Sunday, November 29, 2009

Endocrine Disruptors: How Do They Affect Us?


Well, this is another huge topic. And so to keep this blog as concise as possible, I will give you the abridged response. But again, I urge you to please do your own due diligence and learn as much as you can about endocrine disruptors.

How do they affect us? It starts before birth in the womb. What a mother has been exposed to throughout life as well as what she takes in during her pregnancy become the legacy of the next generation. Many exposures during pregnancy don’t even manifest themselves until the child reaches sexual maturity or beyond.

Children are exposed to more chemicals today than ever before. As a result we are seeing a more rapid maturation process. Doctors are seeing eight-, nine-, and ten-year-olds exhibiting signs of early puberty.
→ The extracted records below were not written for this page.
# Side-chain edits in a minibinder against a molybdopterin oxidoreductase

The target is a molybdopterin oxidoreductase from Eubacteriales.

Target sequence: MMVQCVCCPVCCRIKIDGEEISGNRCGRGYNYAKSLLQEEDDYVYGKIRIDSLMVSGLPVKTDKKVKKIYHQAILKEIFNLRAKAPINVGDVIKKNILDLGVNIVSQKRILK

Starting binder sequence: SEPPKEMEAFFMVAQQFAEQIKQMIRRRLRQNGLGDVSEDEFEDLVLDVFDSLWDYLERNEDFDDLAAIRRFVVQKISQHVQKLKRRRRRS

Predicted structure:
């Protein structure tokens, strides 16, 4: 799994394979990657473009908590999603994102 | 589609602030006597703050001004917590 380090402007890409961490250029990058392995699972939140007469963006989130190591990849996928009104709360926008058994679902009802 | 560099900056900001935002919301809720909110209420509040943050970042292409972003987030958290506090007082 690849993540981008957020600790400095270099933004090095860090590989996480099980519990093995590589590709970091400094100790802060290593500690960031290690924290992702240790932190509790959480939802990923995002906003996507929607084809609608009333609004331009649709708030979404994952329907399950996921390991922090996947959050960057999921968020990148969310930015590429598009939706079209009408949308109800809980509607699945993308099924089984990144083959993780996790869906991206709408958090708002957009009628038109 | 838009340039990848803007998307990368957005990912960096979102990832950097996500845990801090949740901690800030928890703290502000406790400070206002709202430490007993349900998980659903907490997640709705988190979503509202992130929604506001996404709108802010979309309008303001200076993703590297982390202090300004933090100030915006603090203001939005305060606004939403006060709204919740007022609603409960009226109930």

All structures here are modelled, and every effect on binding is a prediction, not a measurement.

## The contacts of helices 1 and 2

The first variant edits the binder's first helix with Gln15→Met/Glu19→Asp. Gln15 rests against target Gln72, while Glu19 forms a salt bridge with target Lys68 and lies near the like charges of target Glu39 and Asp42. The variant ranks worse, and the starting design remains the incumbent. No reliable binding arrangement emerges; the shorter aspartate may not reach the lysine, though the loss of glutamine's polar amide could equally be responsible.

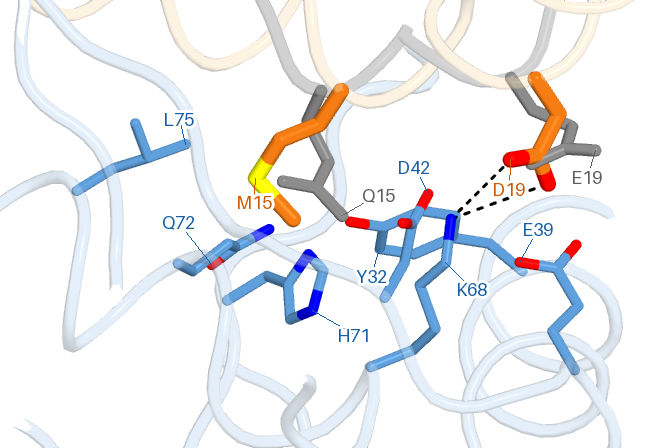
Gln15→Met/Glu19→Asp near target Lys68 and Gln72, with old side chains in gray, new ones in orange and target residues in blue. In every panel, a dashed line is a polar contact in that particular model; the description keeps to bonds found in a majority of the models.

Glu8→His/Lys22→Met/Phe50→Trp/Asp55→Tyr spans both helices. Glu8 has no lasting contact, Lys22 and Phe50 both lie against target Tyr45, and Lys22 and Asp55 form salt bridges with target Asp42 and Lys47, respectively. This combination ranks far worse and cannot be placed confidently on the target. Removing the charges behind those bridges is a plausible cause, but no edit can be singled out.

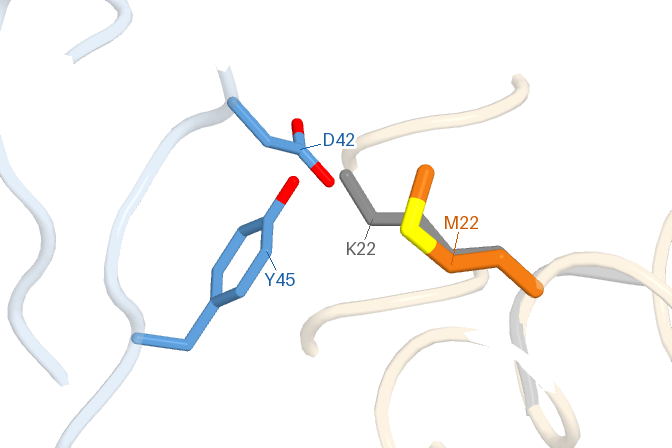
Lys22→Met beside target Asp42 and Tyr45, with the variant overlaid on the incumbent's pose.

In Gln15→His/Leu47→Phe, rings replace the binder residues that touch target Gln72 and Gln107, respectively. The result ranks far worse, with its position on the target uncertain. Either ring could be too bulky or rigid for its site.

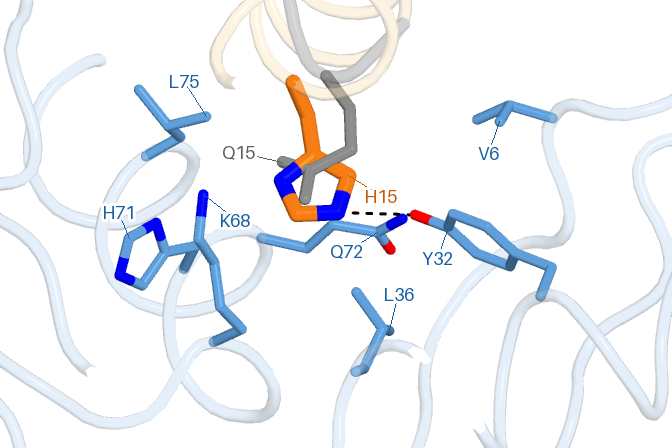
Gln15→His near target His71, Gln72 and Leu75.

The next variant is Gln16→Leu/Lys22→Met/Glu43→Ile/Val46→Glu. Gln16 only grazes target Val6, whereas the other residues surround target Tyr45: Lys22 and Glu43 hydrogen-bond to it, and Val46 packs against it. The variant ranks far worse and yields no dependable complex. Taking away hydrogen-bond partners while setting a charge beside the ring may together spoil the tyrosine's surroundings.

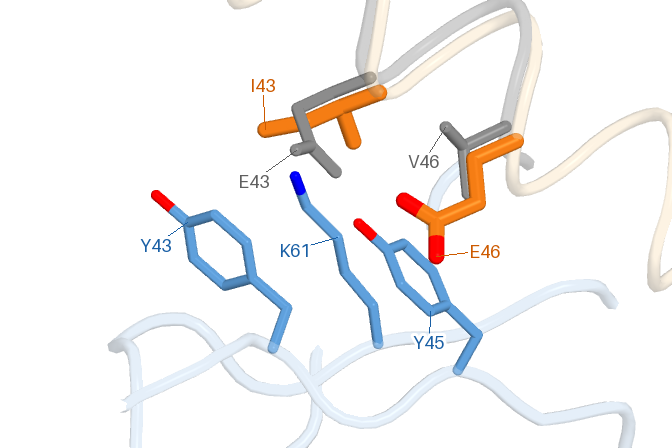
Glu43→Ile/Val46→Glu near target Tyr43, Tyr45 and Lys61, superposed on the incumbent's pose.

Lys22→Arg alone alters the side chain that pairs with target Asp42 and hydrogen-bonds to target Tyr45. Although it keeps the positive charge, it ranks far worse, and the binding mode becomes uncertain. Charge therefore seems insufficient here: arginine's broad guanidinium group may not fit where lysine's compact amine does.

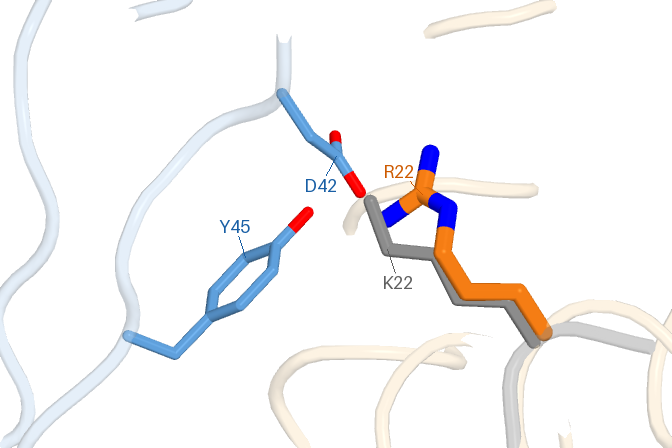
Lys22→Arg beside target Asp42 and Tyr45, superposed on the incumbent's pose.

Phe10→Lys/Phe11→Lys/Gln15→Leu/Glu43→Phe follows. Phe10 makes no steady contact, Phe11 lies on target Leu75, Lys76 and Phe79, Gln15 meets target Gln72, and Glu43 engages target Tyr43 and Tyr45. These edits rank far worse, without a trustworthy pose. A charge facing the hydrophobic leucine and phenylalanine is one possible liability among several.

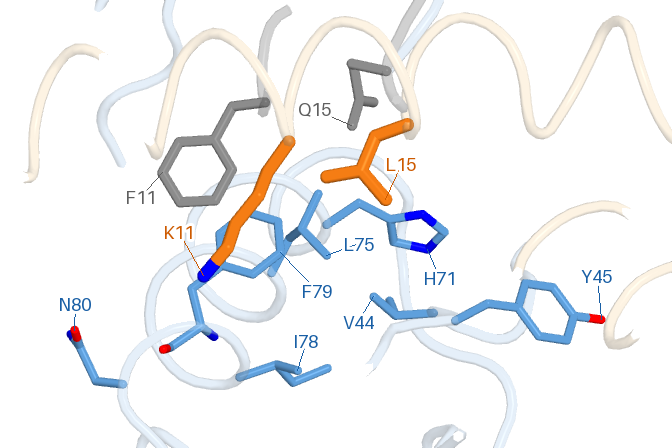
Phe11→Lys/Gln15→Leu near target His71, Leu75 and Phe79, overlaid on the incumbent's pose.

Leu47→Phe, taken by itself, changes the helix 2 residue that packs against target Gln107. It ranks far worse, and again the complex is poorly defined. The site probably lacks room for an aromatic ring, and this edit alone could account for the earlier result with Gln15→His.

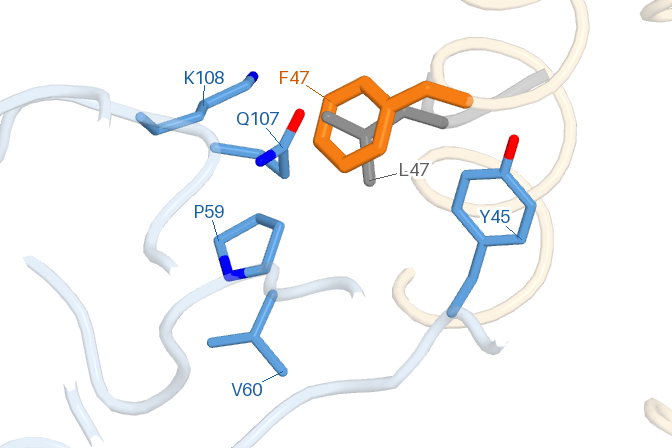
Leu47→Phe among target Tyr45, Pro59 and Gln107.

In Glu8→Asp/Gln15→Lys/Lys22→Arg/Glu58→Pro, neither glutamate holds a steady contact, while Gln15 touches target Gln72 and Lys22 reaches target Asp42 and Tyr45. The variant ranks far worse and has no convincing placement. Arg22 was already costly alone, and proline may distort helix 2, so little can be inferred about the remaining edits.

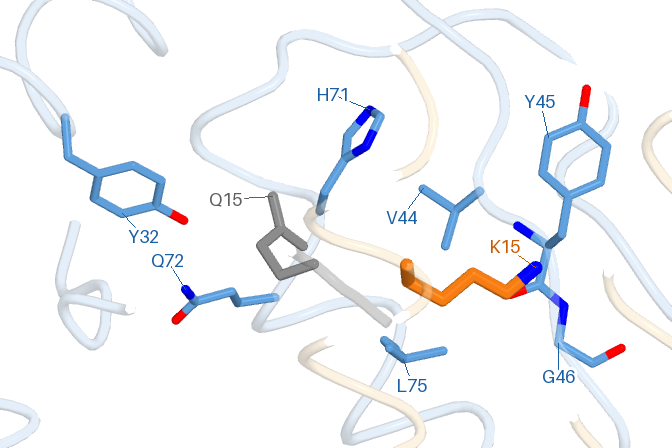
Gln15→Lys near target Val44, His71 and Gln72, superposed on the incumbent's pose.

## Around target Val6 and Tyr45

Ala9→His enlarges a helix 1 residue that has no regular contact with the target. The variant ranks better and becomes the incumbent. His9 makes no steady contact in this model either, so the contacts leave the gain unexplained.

Endocrine disruption has also been linked to an increase in childhood cancers & asthma, abnormal development of sex organs; in addition, birth defects, preterm births and low birth weight babies are increasing in number. Lower IQ’s, behavior and attention issues also may be linked to endocrine disruptors.

Problems related to men’s health range from reproductive issues like low sperm count and testicular cancer to other types of cancers such as leukemia and Hodgkin’s disease; and an increase in heart disease has been seen in several dioxin-exposed populations.

There are a number of women’s health conditions that are possibly related to hormone-disrupting chemicals in the body: endometriosis, uterine fibroids, RSD, benign breast disease, PMS, ovarian cysts, thyroid issues, inability to lose weight, infertility and increase in reproductive cancers. And this is just a partial list.

Think for a minute – I bet you have friends or family members who have experienced some of the above mentioned issues. I can tell you that I personally have encountered many of them among my clients and friends, and I truly believe that this is a topic that we must treat seriously.

The information that I have been sharing with you may be alarming to some. But because it is a serious issue that historically has not gotten a lot of press, I am determined to get this information into the hands of as many people as I can. There are things we all can do to alleviate our exposures to endocrine disruptors, but people have to know that they have been exposed to them in order to be proactive about make changes. Spreading awareness is the essence of what I do…I hope you have been enlightened but what I have shared with you.